Taking up the challenge

Macarena asked the question, "How did inbreeding become a low-class stereotype, when it's the reason Western royal families still exist?" Well, I've taken up the challenge of explaining just that.

Inbreeding of royal lines was the bane of various houses (the Habsburgs and Hanover clans being among the worst) but was not entirely the norm until later centuries.

One example is the Russian Romanov line.
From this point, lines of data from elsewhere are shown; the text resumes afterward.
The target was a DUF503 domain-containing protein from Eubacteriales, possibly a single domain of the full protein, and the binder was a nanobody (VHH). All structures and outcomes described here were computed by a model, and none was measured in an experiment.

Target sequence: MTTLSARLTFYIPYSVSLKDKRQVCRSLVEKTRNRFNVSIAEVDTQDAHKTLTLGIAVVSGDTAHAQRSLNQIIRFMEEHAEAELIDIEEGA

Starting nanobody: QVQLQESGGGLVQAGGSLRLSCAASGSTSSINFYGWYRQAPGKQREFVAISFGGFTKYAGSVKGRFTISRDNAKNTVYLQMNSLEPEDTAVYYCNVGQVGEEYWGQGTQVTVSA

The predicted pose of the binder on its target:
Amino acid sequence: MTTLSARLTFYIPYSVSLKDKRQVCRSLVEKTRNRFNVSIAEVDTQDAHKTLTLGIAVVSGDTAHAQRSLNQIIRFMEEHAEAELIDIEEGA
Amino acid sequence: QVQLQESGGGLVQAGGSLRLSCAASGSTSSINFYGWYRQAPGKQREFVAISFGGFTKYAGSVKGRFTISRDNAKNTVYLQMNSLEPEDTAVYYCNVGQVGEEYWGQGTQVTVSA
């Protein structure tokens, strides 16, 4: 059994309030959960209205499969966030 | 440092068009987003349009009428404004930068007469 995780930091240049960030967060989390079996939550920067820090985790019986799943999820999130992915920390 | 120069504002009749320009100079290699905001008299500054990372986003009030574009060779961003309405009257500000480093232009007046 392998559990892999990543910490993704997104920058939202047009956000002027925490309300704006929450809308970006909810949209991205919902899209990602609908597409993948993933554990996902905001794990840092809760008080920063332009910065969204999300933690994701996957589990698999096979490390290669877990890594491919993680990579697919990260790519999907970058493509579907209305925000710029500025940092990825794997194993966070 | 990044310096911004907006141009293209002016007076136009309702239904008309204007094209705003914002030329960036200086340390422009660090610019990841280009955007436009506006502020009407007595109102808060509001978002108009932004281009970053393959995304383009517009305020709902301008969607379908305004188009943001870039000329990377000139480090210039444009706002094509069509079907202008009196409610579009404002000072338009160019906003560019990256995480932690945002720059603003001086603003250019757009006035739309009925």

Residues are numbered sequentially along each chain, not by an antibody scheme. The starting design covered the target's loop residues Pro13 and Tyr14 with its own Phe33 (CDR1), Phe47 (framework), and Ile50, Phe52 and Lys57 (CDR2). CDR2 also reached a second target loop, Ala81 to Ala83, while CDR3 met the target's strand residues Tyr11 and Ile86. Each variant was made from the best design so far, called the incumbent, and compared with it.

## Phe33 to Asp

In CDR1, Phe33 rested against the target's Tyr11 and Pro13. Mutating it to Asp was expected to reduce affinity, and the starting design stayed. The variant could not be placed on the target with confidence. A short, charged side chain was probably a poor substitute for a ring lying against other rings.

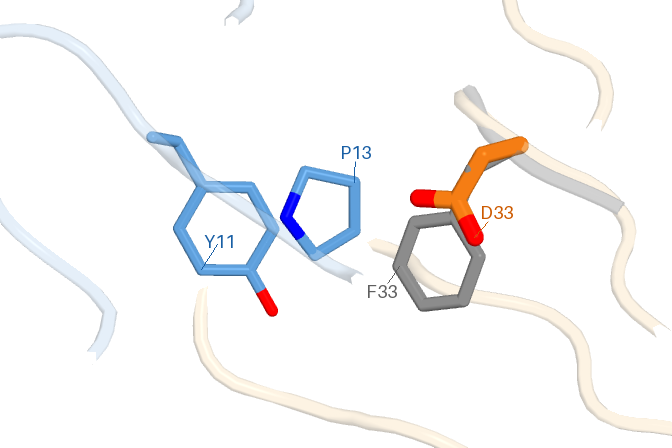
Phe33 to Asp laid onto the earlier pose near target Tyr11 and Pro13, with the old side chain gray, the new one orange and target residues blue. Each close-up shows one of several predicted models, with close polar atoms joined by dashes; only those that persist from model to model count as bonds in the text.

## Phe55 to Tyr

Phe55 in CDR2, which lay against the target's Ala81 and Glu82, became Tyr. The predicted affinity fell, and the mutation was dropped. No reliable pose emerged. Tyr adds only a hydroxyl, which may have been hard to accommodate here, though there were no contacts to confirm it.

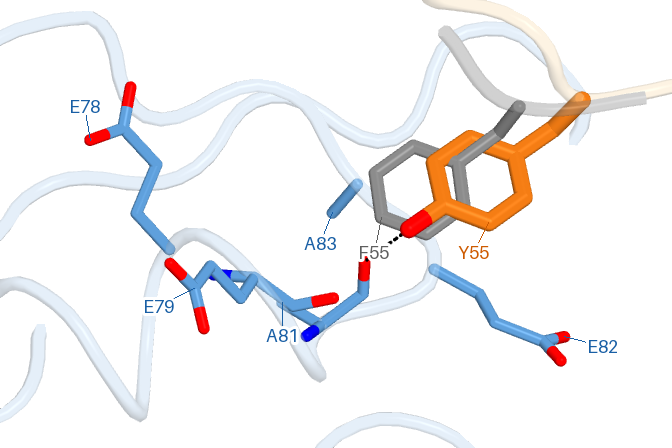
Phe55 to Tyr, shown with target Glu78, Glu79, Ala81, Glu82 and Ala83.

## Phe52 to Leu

The Russians avoided inbreeding up until the late nineteenth/early twentieth centuries with their willingness to A) Marry outside their blood (largely the Germans), and B) The fact that the royal line really wasn't unbroken (Catherine was not a Romanov and God only knows who was the father of her child).

The Habsburgs only intermarried because they wanted to strengthen their control over the various lands in their burgeoning empire.

There were so many royal houses and noblemen/ladies that inbreeding never truly became a threat to their majesties until the lines began to dwindle (noticeably in Britain after the Hundred Years War and across Europe following the plague, Thirty Years War, various revolutions throughout the nineteenth century, etc.).

It was only during the nineteenth century, when royal stock was at an all time ebb due to states uniting from a loose patchwork of nations across Europe into a handful of large empires, that the main houses largely intermarried (Romanov, Hohenzollern, and Hanover/Windsor) to create or tighten alliances only to lead to a variety of odd traits (Kaiser Wilhelm's shrunken, paralyzed arm, the Tsarevich's hemophilia, etc.).

But who else were they to marry? Nobility was waning due to bankruptcy (industrialization led to the creation of a middle class of businessmen, this new style of economy largely dooming the agrarian noble gentry) and being stripped of power through revolutionary upheavals.

The industrial age brought mobility as the peasants fled to the cities leading to the lower classes finally breeding outside their closed towns creating a much more virile stock, a growth in education among the poor and common, and monetary gain leading to an increased voice in government. The entire system found itself turned upside down as the new predominant force, the commoner, came to view the former force, the nobility, as closed, venal, and flagging (which it was by this time). It was the industrial age leading to our modern one that largely removed interbreeding from the common man but induced inbreeding among the shrinking nobility as they banded together against a world threatening to extinguish them.

So as to your point that royal houses got away with inbreeding, they did at times but that was not the norm. They stuck with their own kind. That still happens in our own present time between the classes.

Overall, intermarriage wasn't exactly a lasting or common practice since it led to the extinction of royal houses. Only shortsighted royals and a dwindling royal stock (blame the various revolutions, wars, and more for the shrinking pool of spouses) led to the eventual inbreeding that further doomed an outdated system. These days most royal houses are now open to commoners marrying into royal lines.

As to how inbreeding became a low-class stereotype, if you were to go to Medieval to eighteenth century Europe you'd see few individuals ever managed to leave their towns thus condemning them to interbreed in a very shallow gene pool. So a lack of education mingled with the gradual retarding of stock could only lead to disdain by the upper classes for the lower ones, especially since it was more pronounced and had been going on longer among the lower classes than among the upper classes.

By the by, when the royals interbred it was out of necessity (lack of viable mates). When the lower classes got frisky family style it was by choice since they could marry/breed with anyone.

A rambling defense of royalty from a fiery republican (not the party but of the idea of rule solely by the people). I love to play Devil's advocate.